Stored entries:
::::::::::

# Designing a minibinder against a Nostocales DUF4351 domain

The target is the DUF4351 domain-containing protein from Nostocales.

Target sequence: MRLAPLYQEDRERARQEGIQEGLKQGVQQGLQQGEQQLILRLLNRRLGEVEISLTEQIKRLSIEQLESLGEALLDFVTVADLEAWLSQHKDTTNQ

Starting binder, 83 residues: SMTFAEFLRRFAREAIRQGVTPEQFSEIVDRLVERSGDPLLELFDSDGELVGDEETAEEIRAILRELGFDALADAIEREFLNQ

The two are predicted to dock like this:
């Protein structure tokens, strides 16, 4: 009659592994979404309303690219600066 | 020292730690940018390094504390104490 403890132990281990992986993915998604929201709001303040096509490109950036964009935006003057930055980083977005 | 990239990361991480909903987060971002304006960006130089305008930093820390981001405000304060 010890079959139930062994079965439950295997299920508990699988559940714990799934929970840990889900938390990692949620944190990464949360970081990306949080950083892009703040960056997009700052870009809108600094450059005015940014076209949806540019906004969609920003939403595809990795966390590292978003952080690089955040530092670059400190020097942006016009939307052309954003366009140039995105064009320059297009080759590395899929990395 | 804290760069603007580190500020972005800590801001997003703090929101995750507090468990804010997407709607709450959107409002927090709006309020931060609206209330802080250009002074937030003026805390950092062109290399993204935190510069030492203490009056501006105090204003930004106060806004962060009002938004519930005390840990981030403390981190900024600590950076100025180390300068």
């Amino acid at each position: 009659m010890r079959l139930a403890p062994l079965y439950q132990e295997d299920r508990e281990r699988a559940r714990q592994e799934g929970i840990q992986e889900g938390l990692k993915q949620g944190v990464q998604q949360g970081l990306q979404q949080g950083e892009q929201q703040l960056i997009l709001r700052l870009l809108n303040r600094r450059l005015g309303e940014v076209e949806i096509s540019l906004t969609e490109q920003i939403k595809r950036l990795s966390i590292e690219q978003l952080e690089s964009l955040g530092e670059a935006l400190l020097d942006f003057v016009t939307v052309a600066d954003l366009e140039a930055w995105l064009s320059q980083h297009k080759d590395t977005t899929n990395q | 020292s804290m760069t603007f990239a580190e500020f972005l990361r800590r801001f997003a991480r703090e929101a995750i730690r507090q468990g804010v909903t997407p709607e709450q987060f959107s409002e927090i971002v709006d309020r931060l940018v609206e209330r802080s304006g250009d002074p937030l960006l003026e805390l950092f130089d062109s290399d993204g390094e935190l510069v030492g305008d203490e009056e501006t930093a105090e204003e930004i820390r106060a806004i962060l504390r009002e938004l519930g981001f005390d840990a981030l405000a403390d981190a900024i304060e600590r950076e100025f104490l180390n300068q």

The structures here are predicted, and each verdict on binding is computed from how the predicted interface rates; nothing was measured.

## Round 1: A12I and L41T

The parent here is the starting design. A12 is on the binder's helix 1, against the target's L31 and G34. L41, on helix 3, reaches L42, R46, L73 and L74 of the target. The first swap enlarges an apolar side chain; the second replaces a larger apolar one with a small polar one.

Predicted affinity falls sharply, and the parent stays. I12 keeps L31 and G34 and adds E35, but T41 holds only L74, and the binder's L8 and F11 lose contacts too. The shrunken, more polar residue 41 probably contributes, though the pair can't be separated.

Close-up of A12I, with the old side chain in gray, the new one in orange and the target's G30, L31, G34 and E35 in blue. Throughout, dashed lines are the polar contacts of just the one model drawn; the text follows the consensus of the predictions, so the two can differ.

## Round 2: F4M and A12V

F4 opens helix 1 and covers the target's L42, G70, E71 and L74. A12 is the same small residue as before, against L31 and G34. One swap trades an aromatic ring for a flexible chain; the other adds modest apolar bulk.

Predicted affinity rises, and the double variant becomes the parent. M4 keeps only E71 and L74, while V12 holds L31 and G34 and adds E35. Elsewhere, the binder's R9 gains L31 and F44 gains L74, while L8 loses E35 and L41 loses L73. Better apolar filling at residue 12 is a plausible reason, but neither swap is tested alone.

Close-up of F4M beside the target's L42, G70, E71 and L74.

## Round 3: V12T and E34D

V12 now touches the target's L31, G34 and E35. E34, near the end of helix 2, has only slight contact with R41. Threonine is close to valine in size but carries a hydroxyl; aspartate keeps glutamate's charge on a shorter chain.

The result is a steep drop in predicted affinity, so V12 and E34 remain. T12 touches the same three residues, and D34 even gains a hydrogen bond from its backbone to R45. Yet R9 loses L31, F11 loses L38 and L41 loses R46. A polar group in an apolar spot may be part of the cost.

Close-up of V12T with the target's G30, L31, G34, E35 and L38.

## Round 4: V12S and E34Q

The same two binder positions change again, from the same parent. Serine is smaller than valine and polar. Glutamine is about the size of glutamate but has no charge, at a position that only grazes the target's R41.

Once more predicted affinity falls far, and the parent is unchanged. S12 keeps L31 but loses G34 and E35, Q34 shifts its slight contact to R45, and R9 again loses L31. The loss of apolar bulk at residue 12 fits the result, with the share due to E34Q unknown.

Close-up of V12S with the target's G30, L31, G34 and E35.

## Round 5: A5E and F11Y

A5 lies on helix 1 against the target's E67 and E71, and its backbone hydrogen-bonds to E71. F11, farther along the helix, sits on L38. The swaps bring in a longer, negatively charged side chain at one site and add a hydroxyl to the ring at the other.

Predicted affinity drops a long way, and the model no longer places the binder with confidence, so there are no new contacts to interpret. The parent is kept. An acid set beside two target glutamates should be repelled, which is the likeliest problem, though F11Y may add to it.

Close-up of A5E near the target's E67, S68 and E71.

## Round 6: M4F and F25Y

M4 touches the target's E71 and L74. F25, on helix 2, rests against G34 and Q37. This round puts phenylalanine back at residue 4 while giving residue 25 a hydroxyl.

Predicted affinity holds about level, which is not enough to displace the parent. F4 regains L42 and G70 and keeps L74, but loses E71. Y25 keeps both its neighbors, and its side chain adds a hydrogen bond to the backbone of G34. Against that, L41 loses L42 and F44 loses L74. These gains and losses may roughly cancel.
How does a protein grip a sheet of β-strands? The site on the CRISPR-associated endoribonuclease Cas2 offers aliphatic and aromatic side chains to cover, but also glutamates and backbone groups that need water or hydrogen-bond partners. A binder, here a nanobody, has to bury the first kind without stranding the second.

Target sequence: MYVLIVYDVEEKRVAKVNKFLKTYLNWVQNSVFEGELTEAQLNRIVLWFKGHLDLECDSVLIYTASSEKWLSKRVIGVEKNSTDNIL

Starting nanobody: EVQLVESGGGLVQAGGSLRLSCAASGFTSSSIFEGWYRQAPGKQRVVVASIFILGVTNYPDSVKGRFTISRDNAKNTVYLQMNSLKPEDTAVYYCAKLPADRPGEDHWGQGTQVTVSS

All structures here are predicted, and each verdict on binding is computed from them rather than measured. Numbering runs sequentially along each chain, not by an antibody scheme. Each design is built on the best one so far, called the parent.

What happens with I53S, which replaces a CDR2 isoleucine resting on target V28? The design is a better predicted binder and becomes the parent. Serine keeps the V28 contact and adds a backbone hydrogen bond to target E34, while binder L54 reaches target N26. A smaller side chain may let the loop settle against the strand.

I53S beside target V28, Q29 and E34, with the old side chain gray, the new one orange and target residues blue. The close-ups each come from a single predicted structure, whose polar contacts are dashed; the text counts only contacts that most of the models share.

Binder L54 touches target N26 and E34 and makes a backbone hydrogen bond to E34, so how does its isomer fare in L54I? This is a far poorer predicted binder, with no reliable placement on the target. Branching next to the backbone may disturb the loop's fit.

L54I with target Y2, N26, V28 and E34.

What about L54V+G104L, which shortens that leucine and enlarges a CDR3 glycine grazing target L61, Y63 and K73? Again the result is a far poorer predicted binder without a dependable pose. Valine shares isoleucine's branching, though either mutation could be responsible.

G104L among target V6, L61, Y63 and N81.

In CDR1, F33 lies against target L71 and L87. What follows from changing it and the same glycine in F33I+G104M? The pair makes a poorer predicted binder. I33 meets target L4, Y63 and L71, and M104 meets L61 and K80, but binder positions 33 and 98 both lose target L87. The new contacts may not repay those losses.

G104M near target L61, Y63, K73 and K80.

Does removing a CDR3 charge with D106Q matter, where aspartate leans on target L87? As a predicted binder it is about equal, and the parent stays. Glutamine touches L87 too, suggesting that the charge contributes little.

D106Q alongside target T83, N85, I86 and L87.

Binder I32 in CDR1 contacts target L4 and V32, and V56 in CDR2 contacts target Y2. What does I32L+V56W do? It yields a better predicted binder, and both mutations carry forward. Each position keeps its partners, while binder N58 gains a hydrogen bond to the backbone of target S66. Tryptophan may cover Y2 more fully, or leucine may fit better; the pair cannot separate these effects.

::::::::::

- _Problem description_:
Which lines in the records above contain the string "domain"? Copy each one.

- _Written response_:
# Designing a minibinder against a Nostocales DUF4351 domain
The target is the DUF4351 domain-containing protein from Nostocales.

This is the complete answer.